Nilai-nilai yang diwariskan Ki Hajar Dewantara kembali digaungkan. Konsep asah, asih, dan asuh dinilai masih relevan untuk menjawab tantangan zaman.
“Pendidikan bukan hanya soal angka dan nilai. Ini tentang membangun manusia seutuhnya,” kata Lahmuddin.
Ia juga mengaitkan arah pendidikan dengan visi Presiden Prabowo Subianto yang menempatkan sektor pendidikan sebagai kunci lahirnya sumber daya manusia unggul.
Di balik itu, pemerintah tengah mendorong perubahan besar. Mulai dari digitalisasi sekolah, peningkatan kualitas guru, hingga penguatan literasi dan kemampuan STEM.
Program pembelajaran mendalam atau Deep Learning ikut menjadi fokus baru.

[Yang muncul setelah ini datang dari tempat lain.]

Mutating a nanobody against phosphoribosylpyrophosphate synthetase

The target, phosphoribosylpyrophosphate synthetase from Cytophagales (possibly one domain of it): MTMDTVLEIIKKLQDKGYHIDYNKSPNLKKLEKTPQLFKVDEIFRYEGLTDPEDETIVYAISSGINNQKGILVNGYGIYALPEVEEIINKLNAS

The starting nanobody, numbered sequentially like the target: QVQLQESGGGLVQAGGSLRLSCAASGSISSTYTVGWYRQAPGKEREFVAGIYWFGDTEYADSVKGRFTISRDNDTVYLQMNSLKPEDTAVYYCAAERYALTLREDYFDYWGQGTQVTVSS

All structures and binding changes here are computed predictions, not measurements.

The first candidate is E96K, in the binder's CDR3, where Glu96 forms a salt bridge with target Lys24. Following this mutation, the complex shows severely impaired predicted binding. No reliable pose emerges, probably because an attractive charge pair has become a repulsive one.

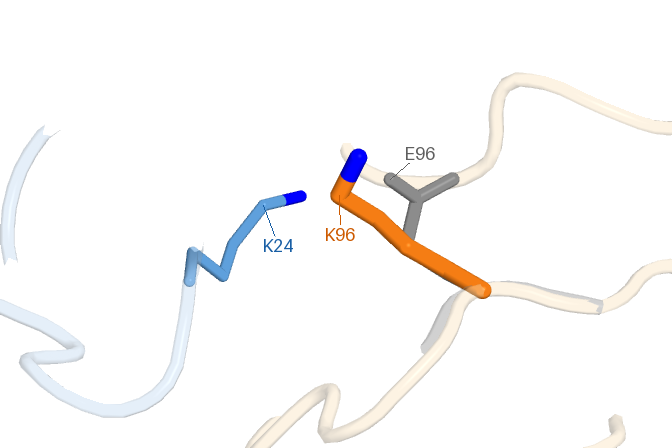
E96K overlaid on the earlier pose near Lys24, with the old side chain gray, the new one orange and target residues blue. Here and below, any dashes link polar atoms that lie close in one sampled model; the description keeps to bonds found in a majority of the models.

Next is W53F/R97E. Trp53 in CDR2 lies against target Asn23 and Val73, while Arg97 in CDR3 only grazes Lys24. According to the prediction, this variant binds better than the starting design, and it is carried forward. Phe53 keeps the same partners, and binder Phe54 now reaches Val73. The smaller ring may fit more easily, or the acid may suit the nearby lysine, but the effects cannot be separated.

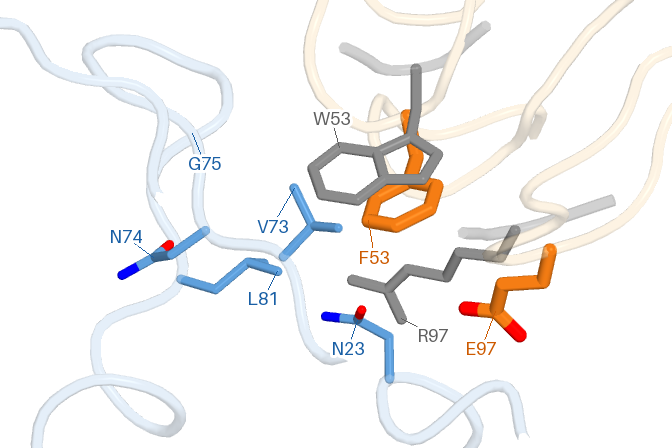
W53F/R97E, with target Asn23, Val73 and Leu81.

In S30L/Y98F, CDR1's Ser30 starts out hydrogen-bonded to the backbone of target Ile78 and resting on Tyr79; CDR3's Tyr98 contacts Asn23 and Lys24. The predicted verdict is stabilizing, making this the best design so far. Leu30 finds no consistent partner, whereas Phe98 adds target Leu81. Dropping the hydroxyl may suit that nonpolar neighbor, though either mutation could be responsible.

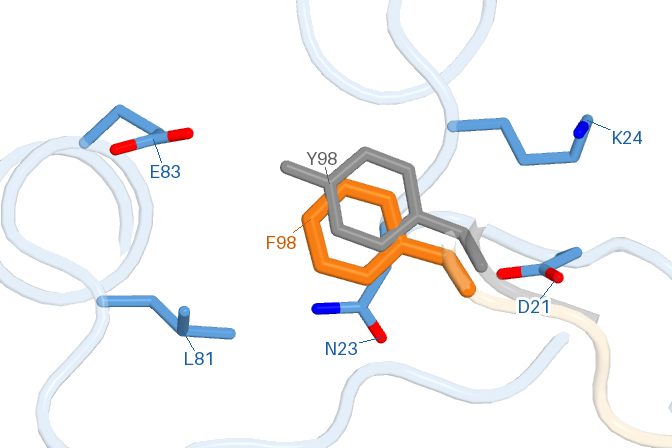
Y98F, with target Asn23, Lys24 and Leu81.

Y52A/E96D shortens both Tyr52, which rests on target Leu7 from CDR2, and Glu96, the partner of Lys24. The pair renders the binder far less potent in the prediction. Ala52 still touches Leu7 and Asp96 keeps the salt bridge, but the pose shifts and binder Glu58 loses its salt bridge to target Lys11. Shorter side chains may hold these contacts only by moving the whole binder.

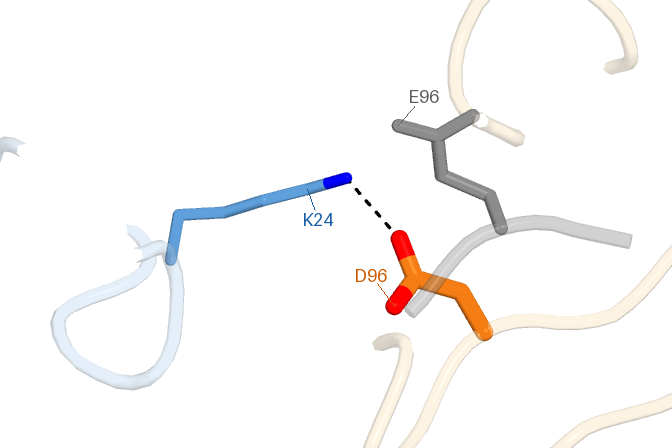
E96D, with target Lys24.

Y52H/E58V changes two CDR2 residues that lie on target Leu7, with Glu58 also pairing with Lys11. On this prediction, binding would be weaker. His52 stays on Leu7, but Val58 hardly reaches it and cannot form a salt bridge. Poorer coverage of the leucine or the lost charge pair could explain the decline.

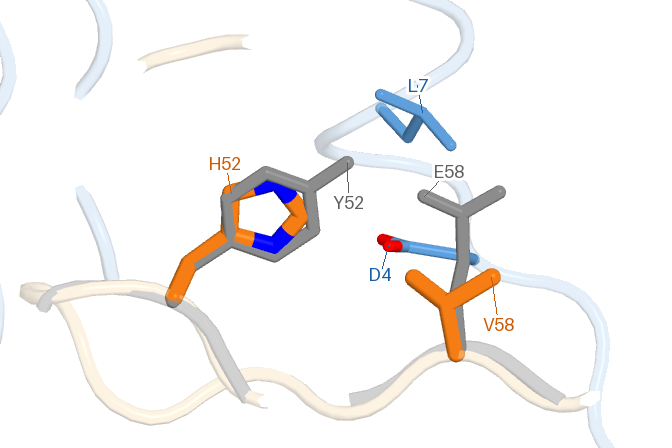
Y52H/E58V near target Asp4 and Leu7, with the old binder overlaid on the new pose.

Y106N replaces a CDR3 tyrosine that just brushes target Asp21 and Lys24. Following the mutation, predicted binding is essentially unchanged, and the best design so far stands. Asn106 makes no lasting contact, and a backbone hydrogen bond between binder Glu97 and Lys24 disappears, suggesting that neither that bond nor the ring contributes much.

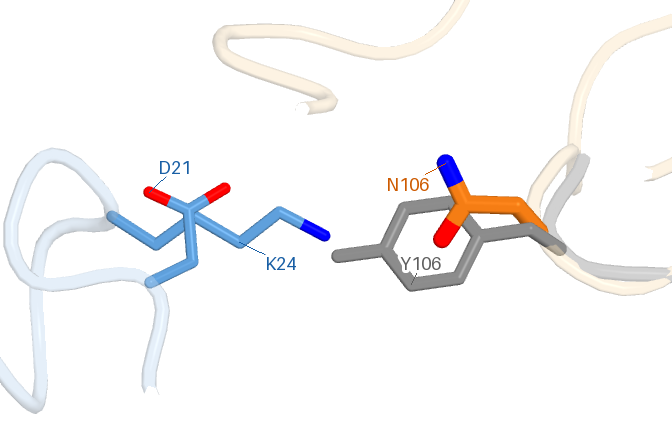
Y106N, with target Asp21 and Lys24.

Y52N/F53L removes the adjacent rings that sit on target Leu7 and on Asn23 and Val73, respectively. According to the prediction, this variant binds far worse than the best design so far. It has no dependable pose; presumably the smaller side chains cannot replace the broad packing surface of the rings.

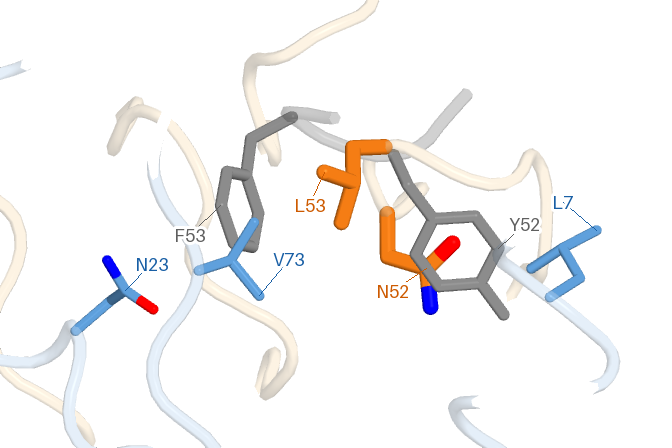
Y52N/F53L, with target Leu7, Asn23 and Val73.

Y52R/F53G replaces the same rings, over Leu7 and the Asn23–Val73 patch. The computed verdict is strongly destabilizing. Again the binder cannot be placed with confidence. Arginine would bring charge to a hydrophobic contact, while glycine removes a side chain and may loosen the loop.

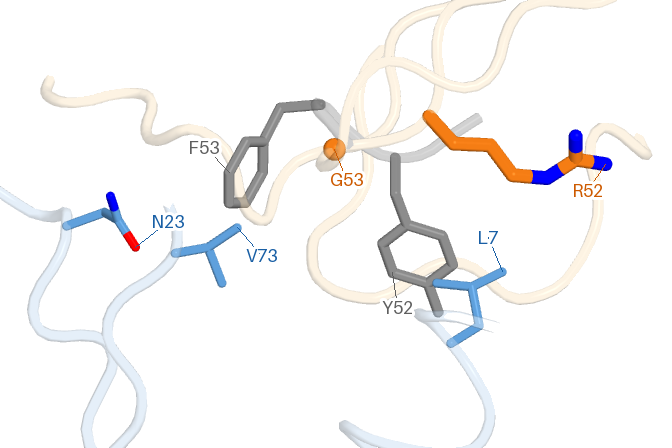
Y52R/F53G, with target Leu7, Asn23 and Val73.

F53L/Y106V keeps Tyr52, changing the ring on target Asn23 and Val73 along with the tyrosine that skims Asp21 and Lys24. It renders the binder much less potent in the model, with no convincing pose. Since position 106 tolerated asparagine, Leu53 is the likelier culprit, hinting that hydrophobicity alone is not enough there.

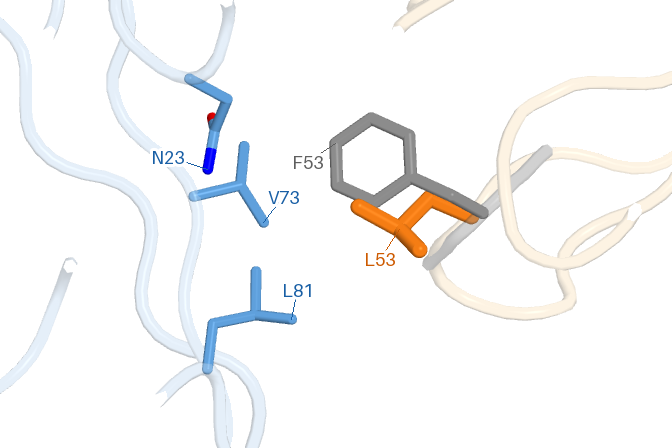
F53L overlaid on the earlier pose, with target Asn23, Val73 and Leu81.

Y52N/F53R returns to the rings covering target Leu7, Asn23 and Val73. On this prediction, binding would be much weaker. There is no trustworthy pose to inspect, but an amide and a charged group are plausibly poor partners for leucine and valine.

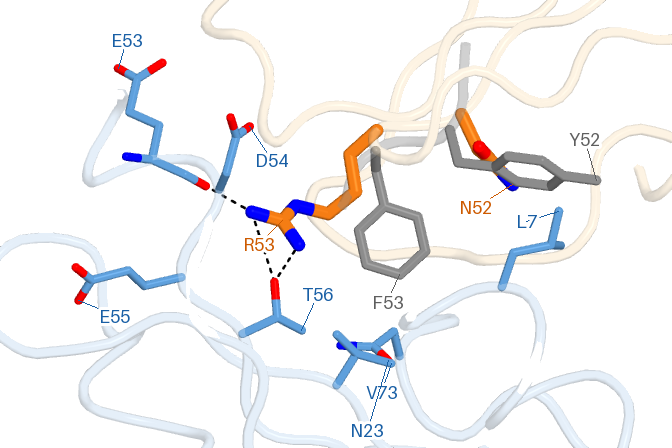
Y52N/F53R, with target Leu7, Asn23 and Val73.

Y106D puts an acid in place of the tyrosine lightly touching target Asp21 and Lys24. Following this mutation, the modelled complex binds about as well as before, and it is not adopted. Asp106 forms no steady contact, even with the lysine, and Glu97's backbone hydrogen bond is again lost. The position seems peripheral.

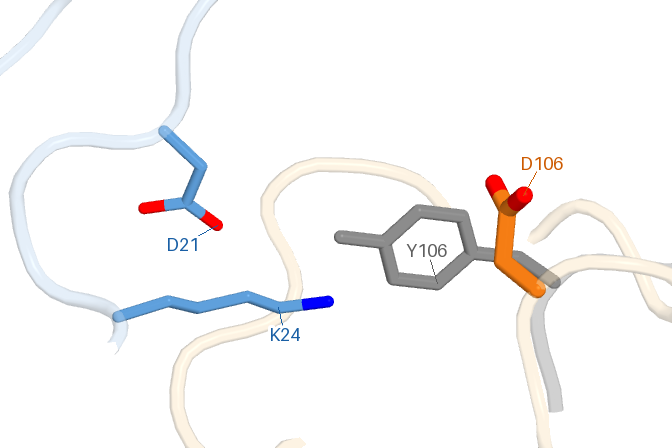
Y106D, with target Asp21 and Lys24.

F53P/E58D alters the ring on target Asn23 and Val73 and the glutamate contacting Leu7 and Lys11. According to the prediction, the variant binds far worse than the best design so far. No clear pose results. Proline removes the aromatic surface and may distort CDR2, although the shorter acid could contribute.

Namun satu hal yang paling ditekankan, sekolah harus terasa seperti rumah kedua.
Tempat yang aman, nyaman, sekaligus membentuk kepribadian dan kepemimpinan siswa.
Di akhir amanatnya, Lahmuddin mengajak semua pihak bergerak bersama.
Ia percaya, dengan pola pikir maju dan kerja sama yang kuat, pendidikan di Boalemo bisa melahirkan generasi yang tidak hanya cerdas, tapi juga tangguh menghadapi masa depan.
Pesan itu sederhana, tapi penting—masa depan daerah ini dimulai dari ruang-ruang kelas hari ini.